Exercise aim: Your answer should be the lines from the start of the records through the line with "How can a small", copied word for word.

Source data:
┏━━

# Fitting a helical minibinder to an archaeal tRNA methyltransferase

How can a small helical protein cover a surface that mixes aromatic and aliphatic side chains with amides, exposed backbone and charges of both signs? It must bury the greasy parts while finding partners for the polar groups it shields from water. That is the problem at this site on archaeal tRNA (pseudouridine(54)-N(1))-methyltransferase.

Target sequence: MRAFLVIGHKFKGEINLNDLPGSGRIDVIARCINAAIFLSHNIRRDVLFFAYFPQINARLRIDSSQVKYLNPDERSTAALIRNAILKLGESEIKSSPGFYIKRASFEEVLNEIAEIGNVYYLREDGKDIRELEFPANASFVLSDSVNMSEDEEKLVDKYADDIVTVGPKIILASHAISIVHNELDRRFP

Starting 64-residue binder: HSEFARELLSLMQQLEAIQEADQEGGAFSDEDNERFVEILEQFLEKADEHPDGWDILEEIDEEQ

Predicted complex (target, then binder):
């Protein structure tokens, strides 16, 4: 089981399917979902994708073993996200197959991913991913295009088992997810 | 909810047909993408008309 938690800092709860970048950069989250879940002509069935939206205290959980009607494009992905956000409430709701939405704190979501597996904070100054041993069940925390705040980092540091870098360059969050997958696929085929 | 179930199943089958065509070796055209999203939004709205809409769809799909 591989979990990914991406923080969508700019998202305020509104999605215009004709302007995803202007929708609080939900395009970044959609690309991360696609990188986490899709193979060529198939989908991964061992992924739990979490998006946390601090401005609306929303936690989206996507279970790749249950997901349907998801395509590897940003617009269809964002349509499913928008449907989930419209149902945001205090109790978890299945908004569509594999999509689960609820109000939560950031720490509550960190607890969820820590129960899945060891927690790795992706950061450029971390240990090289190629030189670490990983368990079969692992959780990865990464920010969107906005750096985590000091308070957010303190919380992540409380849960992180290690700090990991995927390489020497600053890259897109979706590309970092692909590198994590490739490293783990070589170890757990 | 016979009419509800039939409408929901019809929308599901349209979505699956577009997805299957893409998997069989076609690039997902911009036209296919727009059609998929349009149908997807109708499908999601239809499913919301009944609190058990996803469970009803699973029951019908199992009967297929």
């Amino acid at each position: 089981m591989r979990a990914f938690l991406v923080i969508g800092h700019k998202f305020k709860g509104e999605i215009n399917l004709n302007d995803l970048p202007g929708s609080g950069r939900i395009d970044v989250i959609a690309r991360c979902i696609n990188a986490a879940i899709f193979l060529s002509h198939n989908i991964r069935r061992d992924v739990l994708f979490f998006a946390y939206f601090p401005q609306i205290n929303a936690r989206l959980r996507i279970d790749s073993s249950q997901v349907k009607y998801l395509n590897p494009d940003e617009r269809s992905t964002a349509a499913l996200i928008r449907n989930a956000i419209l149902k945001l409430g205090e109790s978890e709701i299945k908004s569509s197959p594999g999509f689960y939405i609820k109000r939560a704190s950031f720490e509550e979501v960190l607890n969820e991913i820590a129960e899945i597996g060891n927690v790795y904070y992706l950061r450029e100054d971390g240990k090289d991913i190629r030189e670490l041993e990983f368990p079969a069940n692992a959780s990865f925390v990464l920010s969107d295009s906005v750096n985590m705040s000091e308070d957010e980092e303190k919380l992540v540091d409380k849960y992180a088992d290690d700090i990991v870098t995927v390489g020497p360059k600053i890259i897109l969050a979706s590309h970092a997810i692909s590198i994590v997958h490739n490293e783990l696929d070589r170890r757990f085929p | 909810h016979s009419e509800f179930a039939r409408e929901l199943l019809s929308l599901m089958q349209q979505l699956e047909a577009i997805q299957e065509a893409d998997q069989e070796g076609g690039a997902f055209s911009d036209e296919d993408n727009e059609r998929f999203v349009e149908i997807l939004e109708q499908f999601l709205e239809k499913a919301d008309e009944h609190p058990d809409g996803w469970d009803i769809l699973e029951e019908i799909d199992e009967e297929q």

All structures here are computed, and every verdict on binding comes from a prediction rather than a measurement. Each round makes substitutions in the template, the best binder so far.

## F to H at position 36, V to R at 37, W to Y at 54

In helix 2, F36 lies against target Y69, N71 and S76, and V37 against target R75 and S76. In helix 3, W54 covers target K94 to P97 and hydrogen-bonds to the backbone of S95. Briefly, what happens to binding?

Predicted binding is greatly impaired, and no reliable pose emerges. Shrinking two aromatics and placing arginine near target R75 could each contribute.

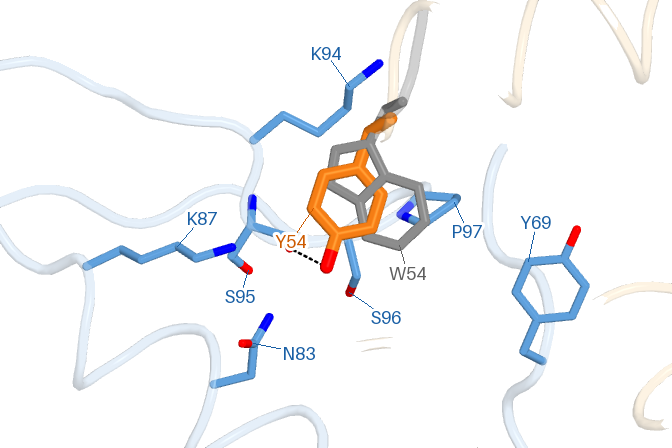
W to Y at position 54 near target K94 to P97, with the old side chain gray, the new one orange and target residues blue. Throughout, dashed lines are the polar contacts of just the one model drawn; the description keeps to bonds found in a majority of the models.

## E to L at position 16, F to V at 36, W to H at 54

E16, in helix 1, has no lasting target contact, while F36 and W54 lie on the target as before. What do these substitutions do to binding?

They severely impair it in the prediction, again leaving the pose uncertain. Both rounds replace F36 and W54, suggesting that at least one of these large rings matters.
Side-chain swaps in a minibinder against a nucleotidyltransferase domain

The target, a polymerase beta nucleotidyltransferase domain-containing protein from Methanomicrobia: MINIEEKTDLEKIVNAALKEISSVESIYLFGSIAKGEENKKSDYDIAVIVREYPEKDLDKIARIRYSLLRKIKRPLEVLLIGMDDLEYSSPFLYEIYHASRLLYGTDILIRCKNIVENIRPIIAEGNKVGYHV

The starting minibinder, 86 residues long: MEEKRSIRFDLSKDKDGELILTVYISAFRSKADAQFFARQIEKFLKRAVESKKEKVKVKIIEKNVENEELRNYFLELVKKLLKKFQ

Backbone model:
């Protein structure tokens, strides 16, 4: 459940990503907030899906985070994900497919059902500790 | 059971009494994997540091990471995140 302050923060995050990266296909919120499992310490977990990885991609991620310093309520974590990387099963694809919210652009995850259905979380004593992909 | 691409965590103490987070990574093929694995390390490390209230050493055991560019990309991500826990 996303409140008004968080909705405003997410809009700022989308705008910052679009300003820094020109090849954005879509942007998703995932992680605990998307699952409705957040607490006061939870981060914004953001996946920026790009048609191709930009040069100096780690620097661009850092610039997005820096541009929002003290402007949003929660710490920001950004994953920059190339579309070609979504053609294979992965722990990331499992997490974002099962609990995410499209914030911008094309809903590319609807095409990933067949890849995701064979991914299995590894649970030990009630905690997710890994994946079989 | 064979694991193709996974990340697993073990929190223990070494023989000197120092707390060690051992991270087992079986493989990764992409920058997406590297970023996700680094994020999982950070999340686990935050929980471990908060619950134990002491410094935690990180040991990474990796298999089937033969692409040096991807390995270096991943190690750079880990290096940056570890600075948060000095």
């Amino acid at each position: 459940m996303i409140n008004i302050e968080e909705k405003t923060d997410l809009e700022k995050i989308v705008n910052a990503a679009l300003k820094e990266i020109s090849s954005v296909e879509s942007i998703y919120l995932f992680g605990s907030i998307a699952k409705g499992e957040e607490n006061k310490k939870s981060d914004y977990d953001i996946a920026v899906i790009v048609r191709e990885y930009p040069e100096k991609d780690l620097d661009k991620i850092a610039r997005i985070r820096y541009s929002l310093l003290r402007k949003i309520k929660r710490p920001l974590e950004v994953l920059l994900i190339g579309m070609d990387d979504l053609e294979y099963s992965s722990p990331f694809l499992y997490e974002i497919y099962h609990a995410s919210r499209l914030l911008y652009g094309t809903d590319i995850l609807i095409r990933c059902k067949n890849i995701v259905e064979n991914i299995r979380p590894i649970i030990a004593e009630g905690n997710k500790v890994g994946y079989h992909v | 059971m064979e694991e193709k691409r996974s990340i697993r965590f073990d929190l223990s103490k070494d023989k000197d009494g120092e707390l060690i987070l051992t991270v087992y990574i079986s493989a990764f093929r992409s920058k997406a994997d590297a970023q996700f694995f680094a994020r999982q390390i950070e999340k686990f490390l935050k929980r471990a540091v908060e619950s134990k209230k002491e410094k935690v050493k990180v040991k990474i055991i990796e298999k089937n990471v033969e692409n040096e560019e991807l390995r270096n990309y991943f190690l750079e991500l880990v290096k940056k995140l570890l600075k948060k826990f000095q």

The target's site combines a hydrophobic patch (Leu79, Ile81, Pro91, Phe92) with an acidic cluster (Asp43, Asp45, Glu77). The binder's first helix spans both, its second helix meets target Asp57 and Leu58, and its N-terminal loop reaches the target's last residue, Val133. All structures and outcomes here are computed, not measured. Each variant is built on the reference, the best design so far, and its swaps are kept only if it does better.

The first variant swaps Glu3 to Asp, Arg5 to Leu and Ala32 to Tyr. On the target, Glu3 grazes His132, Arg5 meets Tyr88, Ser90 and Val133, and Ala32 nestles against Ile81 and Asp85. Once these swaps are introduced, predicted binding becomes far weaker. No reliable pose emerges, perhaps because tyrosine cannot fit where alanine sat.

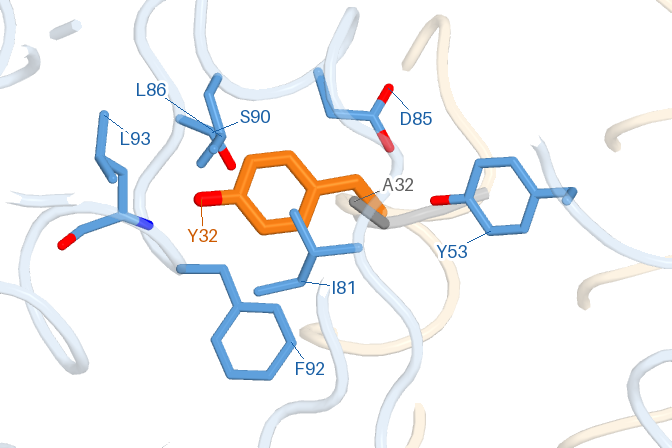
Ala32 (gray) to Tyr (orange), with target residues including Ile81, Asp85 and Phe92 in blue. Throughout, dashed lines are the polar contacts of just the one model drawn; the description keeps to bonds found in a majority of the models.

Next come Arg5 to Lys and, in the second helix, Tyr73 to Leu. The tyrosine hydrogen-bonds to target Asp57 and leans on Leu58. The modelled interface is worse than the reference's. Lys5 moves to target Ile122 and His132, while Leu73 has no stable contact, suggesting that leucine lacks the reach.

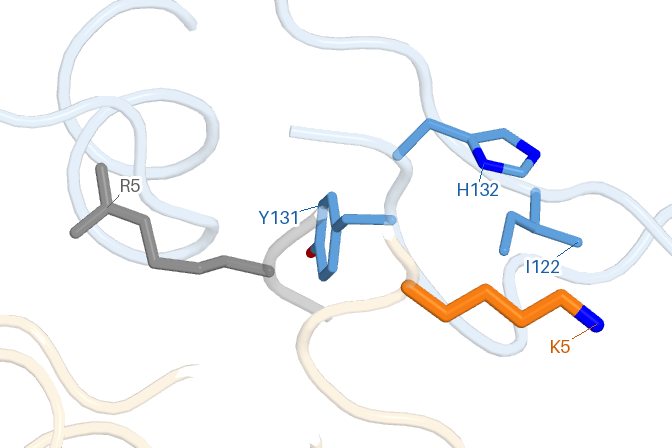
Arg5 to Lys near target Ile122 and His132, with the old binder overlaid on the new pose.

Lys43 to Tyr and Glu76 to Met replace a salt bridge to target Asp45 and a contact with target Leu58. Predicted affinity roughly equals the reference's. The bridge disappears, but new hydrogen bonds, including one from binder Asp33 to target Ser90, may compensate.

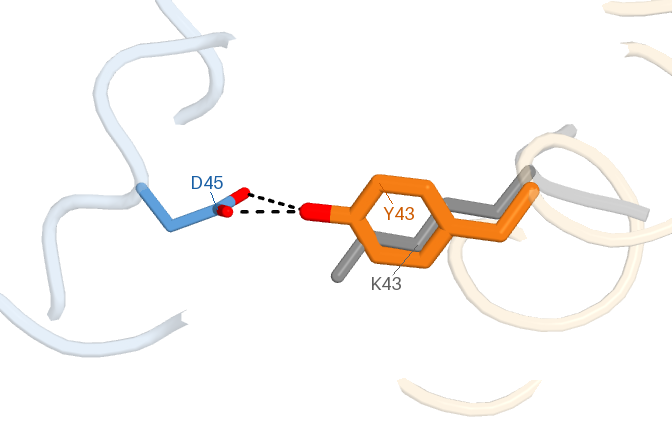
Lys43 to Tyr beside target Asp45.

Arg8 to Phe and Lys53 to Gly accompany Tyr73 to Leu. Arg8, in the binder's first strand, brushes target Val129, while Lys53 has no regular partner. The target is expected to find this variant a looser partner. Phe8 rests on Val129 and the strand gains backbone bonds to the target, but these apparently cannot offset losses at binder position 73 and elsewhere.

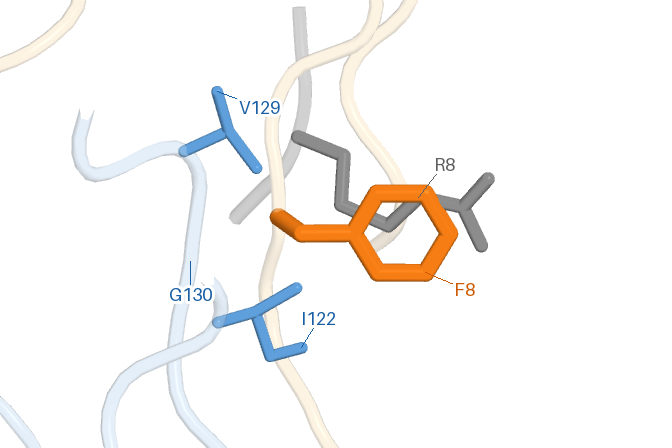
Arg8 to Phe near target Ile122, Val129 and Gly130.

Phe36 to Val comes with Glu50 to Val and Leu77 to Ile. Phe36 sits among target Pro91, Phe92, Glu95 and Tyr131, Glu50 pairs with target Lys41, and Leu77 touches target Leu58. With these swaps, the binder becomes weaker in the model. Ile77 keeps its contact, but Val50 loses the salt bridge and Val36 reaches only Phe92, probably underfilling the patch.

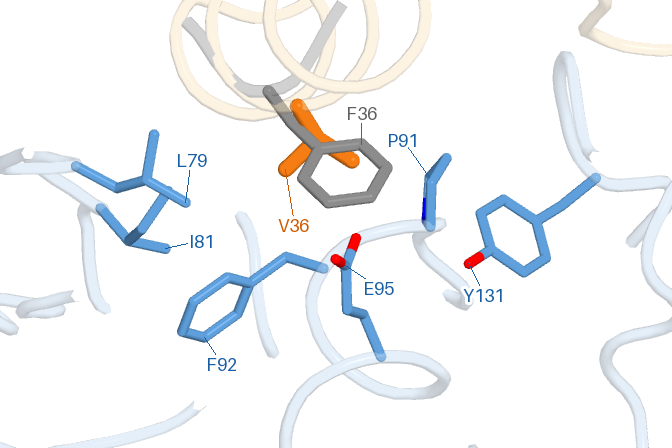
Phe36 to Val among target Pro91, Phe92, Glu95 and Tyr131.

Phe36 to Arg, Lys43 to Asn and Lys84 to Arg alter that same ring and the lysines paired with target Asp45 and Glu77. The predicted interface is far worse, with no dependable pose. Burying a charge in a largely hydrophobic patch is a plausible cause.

┗━━

Exercise result:
# Fitting a helical minibinder to an archaeal tRNA methyltransferase

How can a small helical protein cover a surface that mixes aromatic and aliphatic side chains with amides, exposed backbone and charges of both signs? It must bury the greasy parts while finding partners for the polar groups it shields from water. That is the problem at this site on archaeal tRNA (pseudouridine(54)-N(1))-methyltransferase.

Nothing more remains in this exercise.